Ohio Attorney General Yost noted that the new indictment contains facts derived from civil litigation against FirstEnergy that his office did not have at the time of the original charges. The discovery process in civil cases operates under different rules than criminal grand jury proceedings, and it is not unusual for civil litigation to surface documents, communications, and records that the criminal investigation missed. What, specifically, those records reveal about the conduct of Jones and Dowling — about what they knew, what they directed, what they concealed — will become clearer when the second trial begins.
What is already clear is that the FirstEnergy HB6 scandal has proved to be one of those cases that refuses to be closed by the ordinary procedures of the justice system. The original federal case produced convictions of the legislative architect and his associates. The state case against the corporate architects stumbled at the final step, undone by a legal ambiguity about the timing of a payment.
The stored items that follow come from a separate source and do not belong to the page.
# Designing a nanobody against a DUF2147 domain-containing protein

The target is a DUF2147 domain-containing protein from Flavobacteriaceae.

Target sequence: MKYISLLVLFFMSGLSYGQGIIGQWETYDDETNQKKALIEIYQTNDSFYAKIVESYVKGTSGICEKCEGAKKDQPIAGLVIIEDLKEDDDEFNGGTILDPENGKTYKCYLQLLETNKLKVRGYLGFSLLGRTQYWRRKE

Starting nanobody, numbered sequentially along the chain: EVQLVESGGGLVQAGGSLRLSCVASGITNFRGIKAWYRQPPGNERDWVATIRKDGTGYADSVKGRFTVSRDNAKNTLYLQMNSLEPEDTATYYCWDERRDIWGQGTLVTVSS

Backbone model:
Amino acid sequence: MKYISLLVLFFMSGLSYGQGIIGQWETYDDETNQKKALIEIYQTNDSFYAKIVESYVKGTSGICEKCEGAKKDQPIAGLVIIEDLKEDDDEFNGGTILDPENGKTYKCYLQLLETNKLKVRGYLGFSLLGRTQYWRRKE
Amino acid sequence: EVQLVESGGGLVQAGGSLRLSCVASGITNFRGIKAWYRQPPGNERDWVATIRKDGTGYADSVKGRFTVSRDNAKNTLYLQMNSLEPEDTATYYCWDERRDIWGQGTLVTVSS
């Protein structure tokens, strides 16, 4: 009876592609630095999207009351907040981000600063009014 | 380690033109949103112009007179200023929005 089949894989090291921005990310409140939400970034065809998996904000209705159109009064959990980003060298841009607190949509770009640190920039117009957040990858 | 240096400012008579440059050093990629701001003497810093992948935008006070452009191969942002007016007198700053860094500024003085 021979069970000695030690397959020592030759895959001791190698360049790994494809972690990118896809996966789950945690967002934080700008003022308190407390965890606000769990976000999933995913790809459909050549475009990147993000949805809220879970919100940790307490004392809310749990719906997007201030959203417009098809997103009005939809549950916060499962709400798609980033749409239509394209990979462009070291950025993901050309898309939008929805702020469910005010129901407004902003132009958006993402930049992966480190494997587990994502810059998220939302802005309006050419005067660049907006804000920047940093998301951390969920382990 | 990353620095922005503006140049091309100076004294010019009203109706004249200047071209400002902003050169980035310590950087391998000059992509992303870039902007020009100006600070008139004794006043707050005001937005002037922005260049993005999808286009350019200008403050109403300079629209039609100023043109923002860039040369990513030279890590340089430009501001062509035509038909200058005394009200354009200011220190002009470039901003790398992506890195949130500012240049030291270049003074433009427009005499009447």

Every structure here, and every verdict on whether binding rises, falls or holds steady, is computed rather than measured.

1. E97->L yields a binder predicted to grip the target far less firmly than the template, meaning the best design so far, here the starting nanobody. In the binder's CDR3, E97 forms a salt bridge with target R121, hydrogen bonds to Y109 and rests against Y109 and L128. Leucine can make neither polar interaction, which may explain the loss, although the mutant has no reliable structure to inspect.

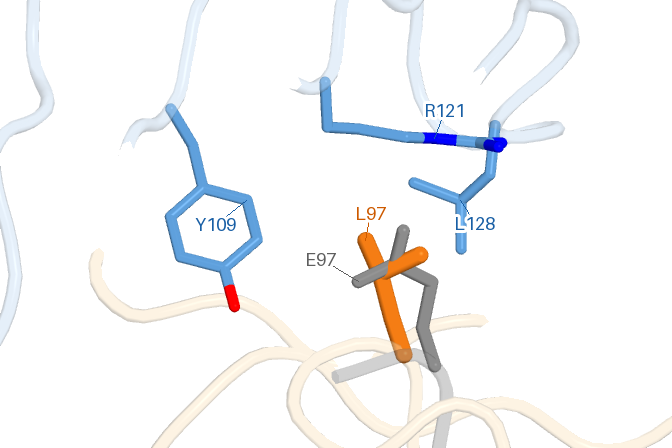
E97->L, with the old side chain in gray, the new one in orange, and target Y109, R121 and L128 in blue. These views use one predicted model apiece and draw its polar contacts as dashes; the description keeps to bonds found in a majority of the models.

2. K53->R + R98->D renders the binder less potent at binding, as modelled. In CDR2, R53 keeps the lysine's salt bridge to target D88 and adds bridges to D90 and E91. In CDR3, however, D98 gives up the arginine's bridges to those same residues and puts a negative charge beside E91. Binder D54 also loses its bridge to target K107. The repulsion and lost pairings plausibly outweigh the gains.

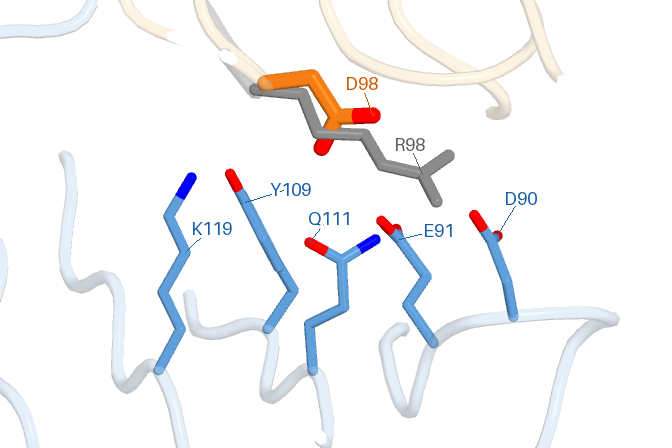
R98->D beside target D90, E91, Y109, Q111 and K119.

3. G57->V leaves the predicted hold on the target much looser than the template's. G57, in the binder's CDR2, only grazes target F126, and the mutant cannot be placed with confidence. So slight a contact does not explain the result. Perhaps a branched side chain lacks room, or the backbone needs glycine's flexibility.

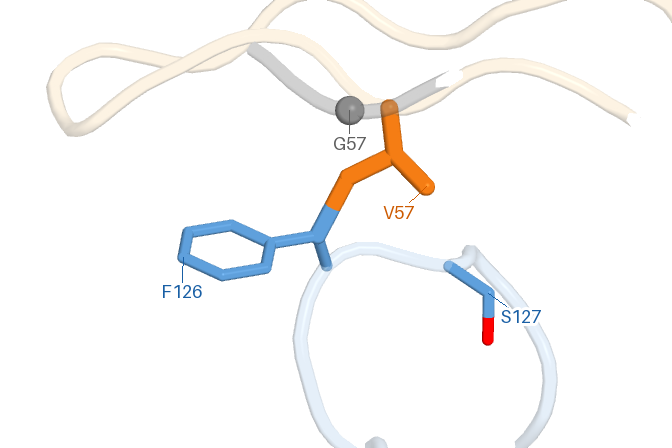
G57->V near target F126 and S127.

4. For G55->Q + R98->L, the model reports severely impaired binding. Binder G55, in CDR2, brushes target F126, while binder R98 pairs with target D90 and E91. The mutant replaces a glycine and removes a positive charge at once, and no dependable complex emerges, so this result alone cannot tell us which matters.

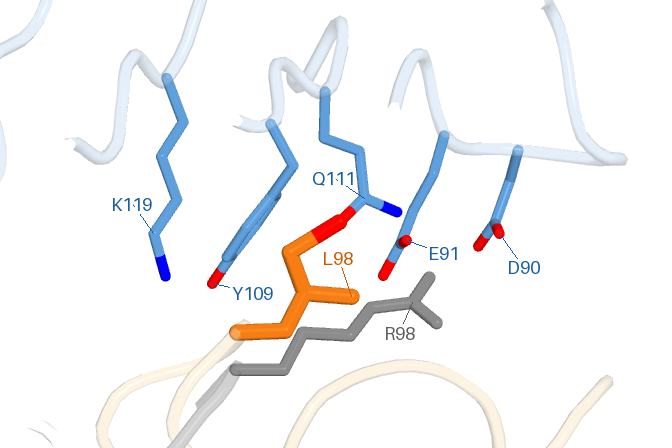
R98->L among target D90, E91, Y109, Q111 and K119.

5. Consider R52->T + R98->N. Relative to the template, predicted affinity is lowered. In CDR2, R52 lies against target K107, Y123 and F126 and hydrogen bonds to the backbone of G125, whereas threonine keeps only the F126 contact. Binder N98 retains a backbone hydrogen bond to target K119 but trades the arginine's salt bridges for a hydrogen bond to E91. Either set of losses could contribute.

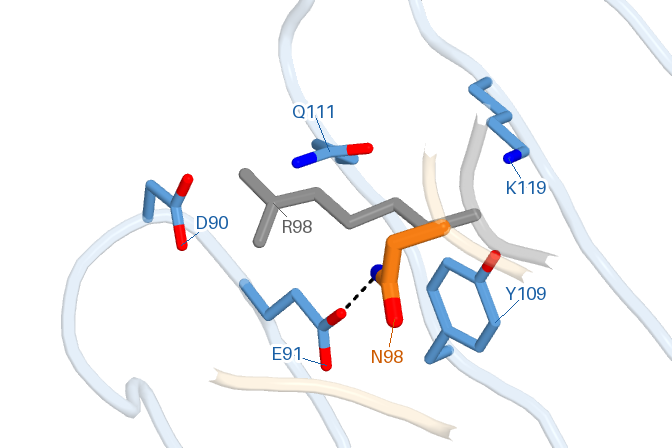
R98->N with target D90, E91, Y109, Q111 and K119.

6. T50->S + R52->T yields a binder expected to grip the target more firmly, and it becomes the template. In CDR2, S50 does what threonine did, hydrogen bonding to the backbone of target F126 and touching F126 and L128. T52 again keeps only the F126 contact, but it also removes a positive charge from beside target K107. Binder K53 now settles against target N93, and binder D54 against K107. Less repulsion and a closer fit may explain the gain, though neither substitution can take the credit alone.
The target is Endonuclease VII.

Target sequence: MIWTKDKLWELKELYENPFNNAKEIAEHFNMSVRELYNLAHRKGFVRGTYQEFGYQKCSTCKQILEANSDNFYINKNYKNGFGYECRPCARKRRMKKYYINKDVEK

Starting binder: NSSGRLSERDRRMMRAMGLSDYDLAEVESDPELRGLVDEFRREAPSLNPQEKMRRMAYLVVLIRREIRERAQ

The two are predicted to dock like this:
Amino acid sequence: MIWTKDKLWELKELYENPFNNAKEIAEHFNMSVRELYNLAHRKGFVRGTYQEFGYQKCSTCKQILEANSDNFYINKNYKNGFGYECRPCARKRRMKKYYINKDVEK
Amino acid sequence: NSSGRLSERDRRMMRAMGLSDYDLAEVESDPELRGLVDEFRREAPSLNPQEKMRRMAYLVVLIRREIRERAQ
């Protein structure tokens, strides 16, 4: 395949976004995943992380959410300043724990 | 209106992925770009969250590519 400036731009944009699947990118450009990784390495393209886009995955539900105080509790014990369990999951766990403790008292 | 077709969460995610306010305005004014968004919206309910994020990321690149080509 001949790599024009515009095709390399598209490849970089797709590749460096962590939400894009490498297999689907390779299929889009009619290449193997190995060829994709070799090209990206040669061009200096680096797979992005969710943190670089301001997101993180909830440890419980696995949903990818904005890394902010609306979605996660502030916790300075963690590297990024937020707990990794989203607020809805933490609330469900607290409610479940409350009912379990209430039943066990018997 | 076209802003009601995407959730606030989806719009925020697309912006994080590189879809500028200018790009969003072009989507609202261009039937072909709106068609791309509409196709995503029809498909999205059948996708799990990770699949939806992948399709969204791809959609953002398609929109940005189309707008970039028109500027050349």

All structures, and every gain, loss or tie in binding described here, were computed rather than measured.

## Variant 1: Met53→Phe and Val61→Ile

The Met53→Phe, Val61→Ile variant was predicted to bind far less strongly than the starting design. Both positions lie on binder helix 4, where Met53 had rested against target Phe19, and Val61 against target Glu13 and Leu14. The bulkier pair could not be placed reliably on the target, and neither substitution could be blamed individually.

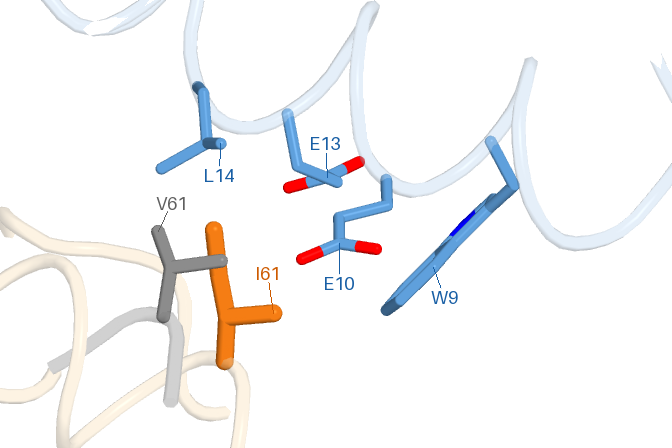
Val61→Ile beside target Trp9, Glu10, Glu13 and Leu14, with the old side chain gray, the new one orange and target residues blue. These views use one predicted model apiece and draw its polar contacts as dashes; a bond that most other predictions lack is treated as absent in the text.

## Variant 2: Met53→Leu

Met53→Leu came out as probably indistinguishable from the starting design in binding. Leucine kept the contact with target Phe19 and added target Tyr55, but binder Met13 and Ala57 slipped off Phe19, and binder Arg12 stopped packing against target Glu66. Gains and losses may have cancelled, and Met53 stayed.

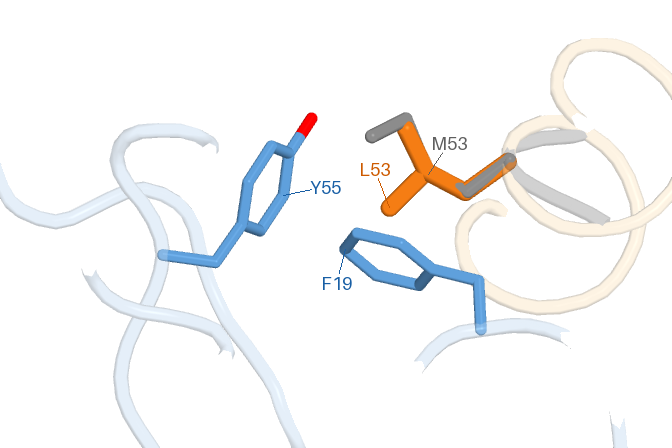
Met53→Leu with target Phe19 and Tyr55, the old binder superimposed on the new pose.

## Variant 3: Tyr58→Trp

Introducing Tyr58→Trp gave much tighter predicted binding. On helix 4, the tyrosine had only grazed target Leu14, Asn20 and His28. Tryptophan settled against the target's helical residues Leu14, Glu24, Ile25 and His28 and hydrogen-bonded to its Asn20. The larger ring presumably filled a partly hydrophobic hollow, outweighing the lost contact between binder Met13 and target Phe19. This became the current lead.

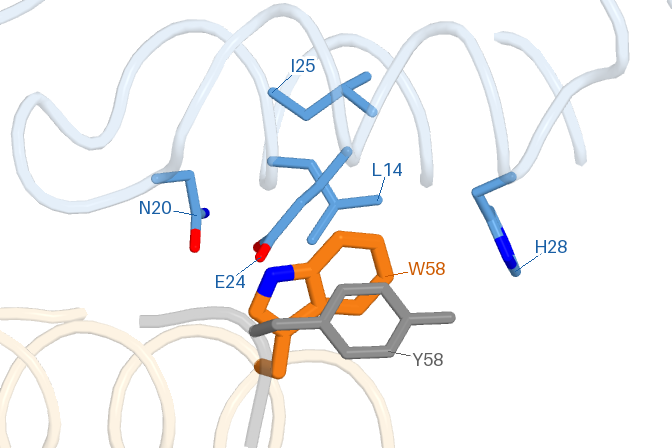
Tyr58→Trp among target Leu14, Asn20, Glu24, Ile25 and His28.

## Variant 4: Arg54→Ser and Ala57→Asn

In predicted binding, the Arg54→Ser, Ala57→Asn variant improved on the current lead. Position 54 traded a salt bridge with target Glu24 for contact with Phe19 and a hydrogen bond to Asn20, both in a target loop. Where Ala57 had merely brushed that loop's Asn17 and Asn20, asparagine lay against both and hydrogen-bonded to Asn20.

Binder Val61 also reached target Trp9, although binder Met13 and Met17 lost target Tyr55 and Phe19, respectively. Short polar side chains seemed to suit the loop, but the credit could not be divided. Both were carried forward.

The new indictment attempts to clear that ambiguity and to add evidentiary weight where the first prosecution fell short.
Six years of investigations, trials, mistrials, suicides, and prison sentences. Hundreds of millions of dollars in fines, deferred prosecutions, and civil judgments. A Speaker of the House in federal custody. A utility regulator dead before he could be tried. And two executives in Akron, Ohio, preparing once again to stand before a jury and answer for what prosecutors say they did with a $4.3 million wire transfer in the winter of 2019.
The case, as Attorney General Yost put it, hasn't changed. It is still, at its core, about two people who allegedly decided that the laws governing public officials, bribery, and the public trust were obstacles to be managed rather than limits to be respected — and about whether Ohio's justice system can hold them to account for that decision.
The second trial will provide one more answer. Whether it is the final one remains to be seen.
The Ethics Reporter will continue to follow the Jones-Dowling prosecution as the case proceeds to trial. Charles "Chuck" Jones and Michael Dowling have pleaded not guilty to all charges. A trial date in the new proceedings has not yet been set as of publication.